Exercise aim: Out of the material that follows, write out exactly the lines from the line with "All structures and" to the line with "The first mutant", both ends included, and no others.

··········

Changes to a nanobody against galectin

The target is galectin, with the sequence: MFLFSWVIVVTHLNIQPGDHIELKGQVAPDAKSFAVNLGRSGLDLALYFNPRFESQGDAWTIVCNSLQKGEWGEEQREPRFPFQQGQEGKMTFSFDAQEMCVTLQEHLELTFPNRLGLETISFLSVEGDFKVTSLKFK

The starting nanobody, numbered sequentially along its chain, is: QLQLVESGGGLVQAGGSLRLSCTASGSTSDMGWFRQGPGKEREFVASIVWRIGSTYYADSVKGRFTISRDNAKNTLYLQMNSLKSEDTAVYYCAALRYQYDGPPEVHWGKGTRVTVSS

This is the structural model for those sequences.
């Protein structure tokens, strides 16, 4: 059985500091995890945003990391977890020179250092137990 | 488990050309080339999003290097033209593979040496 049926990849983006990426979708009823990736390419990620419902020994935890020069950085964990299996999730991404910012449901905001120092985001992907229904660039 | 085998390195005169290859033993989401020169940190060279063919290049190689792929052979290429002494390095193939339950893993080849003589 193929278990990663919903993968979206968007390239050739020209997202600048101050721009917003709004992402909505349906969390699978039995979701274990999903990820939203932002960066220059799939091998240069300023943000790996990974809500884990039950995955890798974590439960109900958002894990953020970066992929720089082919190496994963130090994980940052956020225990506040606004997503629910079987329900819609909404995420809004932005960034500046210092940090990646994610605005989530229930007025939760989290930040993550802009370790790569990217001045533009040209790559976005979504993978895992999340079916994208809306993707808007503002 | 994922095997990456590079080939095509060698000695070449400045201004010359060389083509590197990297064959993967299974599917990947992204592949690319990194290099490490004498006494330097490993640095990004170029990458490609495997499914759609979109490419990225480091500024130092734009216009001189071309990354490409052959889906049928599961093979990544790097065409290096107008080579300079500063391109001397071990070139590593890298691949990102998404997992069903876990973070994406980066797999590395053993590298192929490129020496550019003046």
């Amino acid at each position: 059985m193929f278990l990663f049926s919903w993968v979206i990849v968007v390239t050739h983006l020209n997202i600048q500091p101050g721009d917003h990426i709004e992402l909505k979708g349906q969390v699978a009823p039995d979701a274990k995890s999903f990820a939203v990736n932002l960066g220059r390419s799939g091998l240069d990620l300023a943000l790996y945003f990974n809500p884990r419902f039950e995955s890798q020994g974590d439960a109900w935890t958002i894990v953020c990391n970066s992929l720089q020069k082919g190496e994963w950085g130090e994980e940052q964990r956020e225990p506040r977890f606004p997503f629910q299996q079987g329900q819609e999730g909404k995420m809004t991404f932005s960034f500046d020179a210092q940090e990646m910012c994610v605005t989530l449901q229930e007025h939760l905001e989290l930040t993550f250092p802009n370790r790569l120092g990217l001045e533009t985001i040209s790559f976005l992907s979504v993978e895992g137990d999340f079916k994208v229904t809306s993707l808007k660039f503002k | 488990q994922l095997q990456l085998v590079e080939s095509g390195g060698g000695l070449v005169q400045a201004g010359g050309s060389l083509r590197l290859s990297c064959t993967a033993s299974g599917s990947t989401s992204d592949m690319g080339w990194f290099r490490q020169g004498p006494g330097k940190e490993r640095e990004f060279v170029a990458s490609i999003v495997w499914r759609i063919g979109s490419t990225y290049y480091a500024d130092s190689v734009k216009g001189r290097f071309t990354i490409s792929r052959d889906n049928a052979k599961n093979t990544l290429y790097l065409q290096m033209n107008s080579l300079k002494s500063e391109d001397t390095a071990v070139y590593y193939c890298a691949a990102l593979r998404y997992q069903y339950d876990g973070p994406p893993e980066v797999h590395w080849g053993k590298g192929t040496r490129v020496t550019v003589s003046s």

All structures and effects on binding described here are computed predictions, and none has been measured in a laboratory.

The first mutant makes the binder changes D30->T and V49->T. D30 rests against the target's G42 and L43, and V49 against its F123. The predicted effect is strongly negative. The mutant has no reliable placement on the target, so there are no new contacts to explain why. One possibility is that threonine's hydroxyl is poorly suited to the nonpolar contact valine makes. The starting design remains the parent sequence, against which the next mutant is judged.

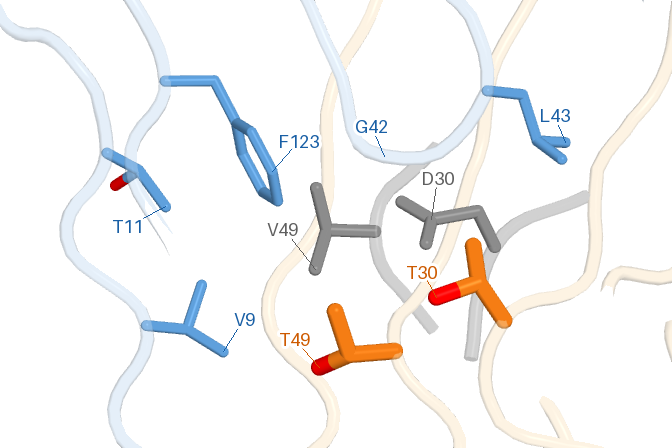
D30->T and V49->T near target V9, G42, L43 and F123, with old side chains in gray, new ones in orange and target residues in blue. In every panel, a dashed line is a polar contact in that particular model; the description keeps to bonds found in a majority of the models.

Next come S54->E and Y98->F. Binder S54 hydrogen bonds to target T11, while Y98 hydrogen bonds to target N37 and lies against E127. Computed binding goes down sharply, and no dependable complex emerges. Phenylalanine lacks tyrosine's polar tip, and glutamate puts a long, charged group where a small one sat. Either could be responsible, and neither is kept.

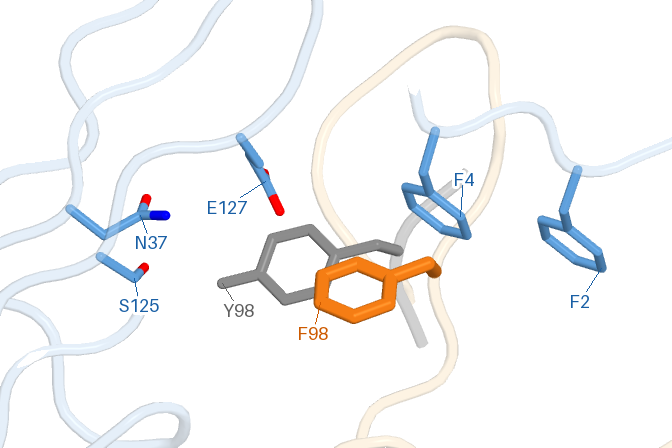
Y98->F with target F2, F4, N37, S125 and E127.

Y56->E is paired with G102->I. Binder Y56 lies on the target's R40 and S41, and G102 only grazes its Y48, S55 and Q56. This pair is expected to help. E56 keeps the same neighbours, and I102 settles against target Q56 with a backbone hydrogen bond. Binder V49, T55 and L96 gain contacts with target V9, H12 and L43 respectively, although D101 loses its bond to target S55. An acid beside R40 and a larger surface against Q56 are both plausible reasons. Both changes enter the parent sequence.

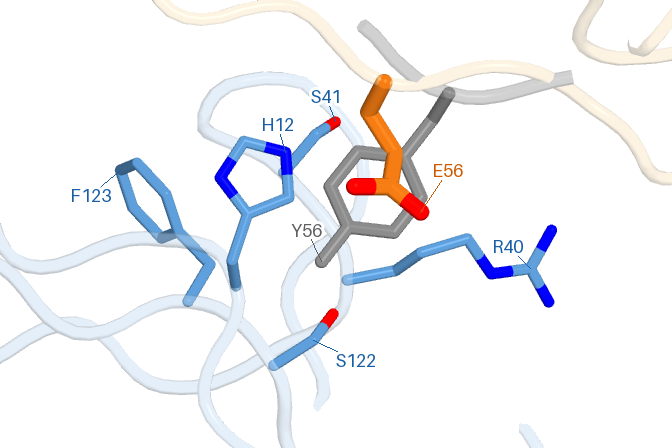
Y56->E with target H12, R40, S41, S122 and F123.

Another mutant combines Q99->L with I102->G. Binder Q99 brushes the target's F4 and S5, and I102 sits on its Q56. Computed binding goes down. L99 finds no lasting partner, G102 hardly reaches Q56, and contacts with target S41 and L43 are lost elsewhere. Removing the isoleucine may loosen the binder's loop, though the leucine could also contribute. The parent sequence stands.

··········

Written reply:
All structures and effects on binding described here are computed predictions, and none has been measured in a laboratory.

The first mutant makes the binder changes D30->T and V49->T. D30 rests against the target's G42 and L43, and V49 against its F123. The predicted effect is strongly negative. The mutant has no reliable placement on the target, so there are no new contacts to explain why. One possibility is that threonine's hydroxyl is poorly suited to the nonpolar contact valine makes. The starting design remains the parent sequence, against which the next mutant is judged.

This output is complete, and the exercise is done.